▶ **Supplied records**
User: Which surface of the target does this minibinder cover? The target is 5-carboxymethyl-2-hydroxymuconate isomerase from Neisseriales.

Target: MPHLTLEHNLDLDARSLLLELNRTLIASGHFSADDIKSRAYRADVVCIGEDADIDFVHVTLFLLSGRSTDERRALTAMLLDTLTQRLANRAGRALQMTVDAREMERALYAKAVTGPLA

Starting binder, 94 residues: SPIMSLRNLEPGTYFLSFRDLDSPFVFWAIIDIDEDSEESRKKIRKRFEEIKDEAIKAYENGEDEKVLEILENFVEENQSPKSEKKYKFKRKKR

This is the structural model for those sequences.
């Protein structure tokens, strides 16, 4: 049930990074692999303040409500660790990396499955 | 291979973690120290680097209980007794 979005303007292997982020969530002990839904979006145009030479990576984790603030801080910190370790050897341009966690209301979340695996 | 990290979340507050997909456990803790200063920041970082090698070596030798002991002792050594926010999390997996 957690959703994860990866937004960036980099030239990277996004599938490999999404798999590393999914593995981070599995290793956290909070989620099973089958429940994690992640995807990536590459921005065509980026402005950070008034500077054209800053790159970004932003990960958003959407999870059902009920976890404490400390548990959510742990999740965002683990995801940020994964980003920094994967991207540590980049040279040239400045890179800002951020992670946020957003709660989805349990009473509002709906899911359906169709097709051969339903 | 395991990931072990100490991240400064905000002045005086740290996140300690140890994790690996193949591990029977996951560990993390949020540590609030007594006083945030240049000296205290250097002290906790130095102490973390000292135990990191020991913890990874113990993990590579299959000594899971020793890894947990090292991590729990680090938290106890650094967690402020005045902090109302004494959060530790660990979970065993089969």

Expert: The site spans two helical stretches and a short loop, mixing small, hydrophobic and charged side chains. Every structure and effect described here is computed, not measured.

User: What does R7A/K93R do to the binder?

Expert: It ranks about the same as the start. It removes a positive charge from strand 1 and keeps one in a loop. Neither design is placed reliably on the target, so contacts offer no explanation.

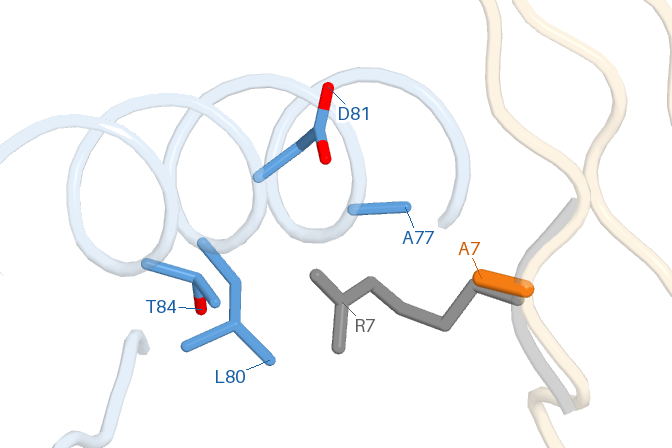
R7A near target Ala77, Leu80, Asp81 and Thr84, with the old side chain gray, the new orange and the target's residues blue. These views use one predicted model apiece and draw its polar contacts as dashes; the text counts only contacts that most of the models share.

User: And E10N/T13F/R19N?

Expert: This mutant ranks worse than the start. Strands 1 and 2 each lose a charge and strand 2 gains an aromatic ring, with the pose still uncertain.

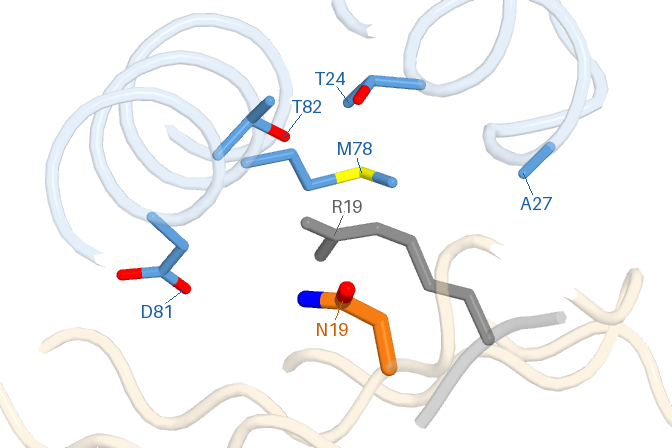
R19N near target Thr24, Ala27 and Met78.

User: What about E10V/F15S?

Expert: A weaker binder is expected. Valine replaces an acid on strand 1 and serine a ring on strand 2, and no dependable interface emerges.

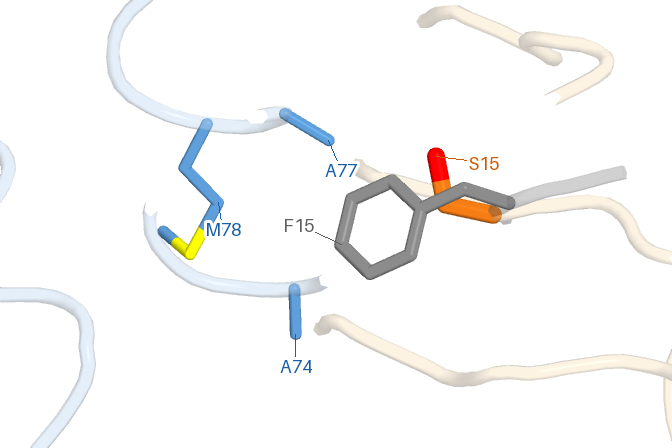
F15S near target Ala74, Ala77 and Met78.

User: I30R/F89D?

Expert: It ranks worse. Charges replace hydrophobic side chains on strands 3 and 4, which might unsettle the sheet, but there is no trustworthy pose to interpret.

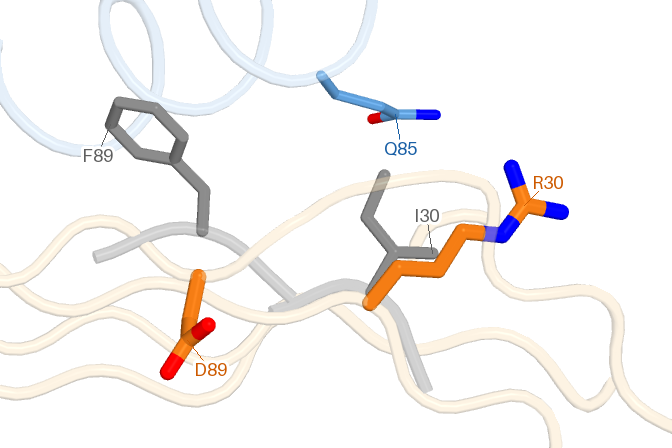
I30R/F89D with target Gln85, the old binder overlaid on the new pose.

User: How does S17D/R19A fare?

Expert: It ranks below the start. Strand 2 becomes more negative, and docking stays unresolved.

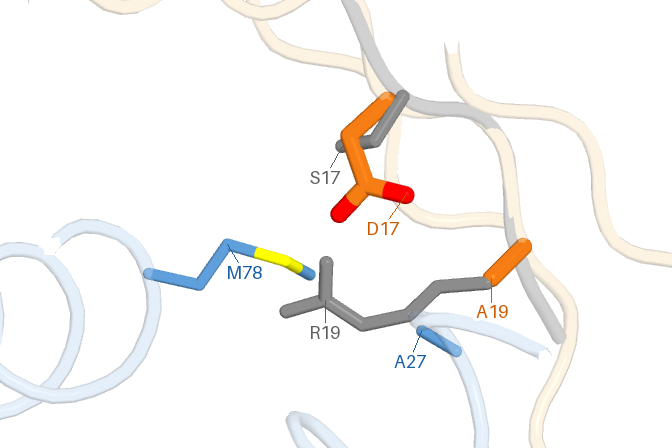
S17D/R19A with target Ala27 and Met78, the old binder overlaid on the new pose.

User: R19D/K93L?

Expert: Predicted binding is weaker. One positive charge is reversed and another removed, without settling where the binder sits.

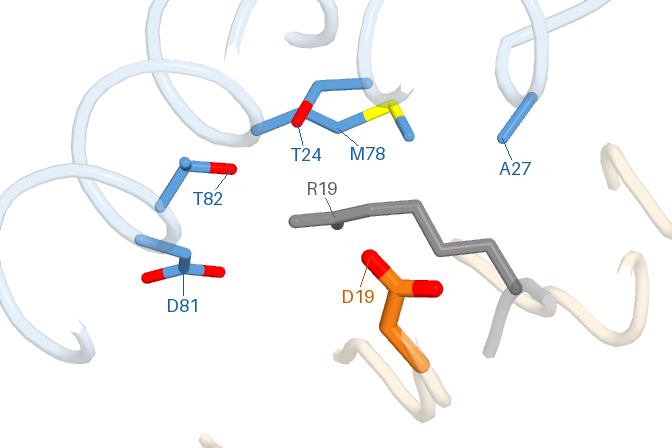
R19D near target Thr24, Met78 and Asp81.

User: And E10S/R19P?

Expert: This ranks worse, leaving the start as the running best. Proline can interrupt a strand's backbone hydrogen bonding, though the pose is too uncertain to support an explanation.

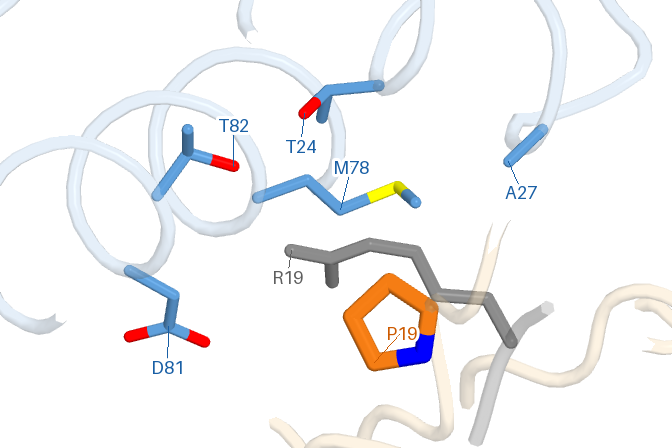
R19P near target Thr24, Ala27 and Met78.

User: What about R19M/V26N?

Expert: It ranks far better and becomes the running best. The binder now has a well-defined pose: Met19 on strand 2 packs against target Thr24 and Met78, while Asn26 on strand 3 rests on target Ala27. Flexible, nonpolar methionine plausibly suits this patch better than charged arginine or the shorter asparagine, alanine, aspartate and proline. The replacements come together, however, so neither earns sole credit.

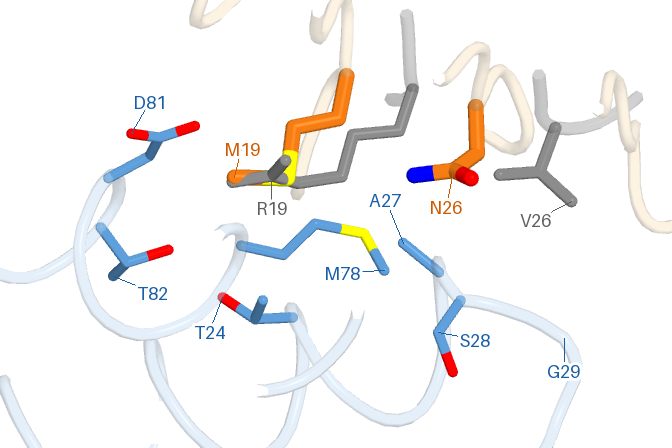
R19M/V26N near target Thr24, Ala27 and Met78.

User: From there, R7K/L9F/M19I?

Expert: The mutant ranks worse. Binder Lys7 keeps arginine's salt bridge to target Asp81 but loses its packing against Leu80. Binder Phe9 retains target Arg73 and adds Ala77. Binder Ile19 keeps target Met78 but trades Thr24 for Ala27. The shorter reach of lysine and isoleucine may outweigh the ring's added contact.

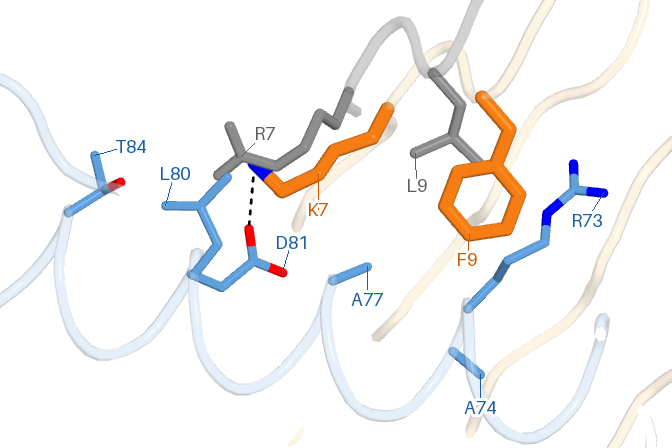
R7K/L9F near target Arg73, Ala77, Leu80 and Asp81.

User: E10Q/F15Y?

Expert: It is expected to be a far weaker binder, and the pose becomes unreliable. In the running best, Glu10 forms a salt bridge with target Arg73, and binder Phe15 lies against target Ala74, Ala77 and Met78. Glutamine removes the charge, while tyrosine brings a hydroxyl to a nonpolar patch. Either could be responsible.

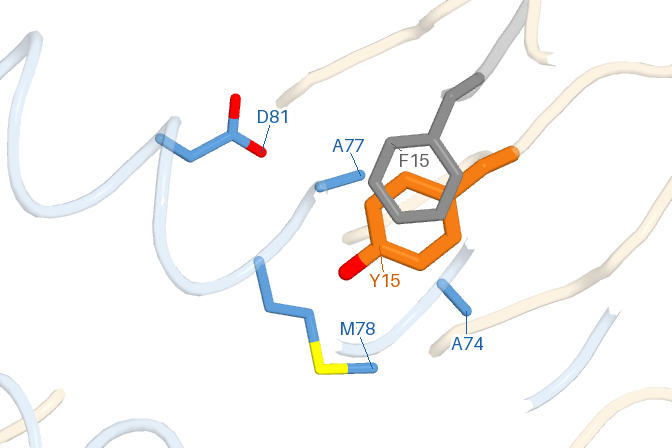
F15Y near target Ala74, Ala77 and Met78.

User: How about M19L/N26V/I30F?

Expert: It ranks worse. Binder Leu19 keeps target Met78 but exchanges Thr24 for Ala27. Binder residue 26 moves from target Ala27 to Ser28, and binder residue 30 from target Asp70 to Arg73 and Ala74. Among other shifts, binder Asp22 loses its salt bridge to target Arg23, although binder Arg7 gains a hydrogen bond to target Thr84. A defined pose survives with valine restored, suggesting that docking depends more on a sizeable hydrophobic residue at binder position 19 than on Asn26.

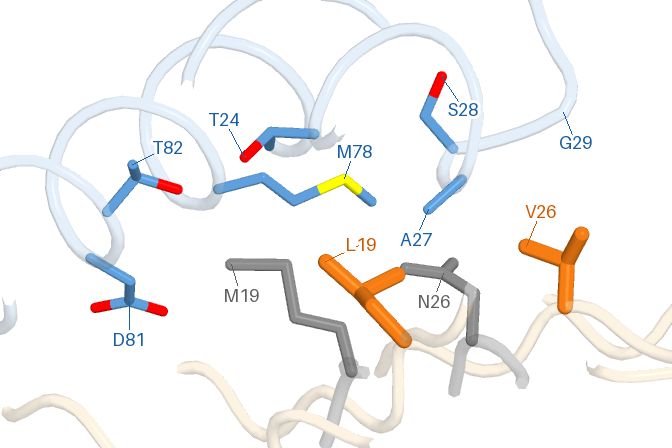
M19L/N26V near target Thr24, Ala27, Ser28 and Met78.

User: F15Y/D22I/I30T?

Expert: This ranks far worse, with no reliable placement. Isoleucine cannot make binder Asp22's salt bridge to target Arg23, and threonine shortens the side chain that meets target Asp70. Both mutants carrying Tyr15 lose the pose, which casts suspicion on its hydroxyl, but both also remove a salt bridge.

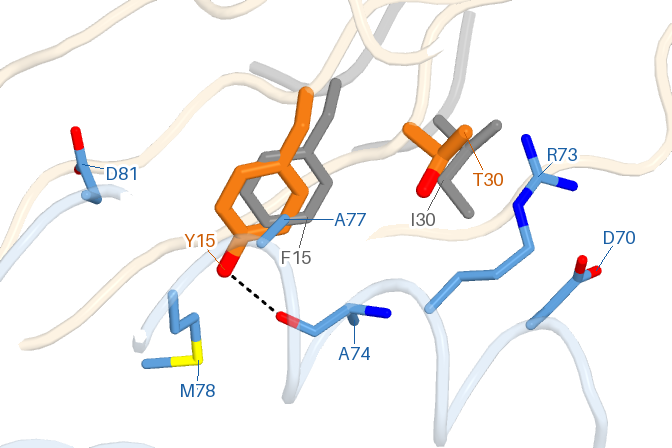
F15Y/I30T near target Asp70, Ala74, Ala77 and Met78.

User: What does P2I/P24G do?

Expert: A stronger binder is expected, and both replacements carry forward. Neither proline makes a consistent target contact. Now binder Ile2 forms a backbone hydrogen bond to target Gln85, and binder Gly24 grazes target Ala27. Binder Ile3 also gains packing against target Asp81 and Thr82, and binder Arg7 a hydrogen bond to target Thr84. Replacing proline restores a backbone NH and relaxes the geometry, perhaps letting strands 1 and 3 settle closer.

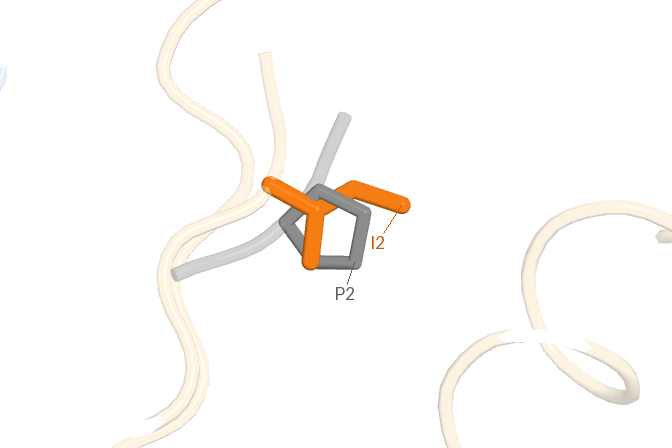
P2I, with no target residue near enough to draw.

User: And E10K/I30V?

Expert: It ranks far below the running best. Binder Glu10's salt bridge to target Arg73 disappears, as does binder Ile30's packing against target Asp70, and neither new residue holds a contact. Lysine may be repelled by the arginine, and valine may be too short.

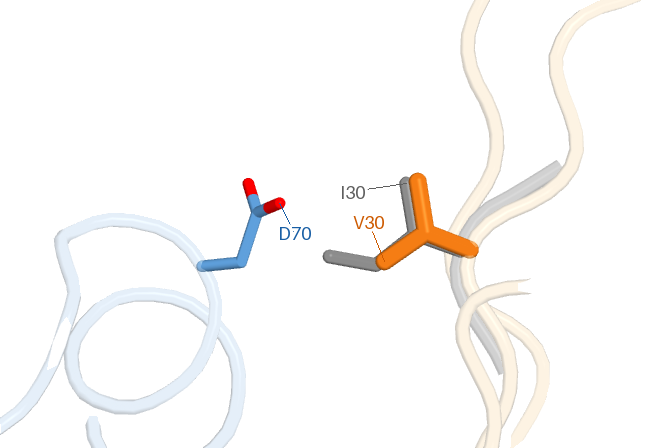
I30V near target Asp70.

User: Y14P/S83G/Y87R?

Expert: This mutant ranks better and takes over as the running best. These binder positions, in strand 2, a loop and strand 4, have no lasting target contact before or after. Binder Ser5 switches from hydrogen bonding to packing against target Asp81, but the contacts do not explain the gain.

▶ **Action item**
Look above for the line holding "User: How about M19L/N26V/I30F?" and output everything from it down to the line holding "User: What does P2I/P24G do?", both ends included, exactly and without images.

▶ **The completed task**
User: How about M19L/N26V/I30F?

Expert: It ranks worse. Binder Leu19 keeps target Met78 but exchanges Thr24 for Ala27. Binder residue 26 moves from target Ala27 to Ser28, and binder residue 30 from target Asp70 to Arg73 and Ala74. Among other shifts, binder Asp22 loses its salt bridge to target Arg23, although binder Arg7 gains a hydrogen bond to target Thr84. A defined pose survives with valine restored, suggesting that docking depends more on a sizeable hydrophobic residue at binder position 19 than on Asn26.

M19L/N26V near target Thr24, Ala27, Ser28 and Met78.

User: F15Y/D22I/I30T?

Expert: This ranks far worse, with no reliable placement. Isoleucine cannot make binder Asp22's salt bridge to target Arg23, and threonine shortens the side chain that meets target Asp70. Both mutants carrying Tyr15 lose the pose, which casts suspicion on its hydroxyl, but both also remove a salt bridge.

F15Y/I30T near target Asp70, Ala74, Ala77 and Met78.

User: What does P2I/P24G do?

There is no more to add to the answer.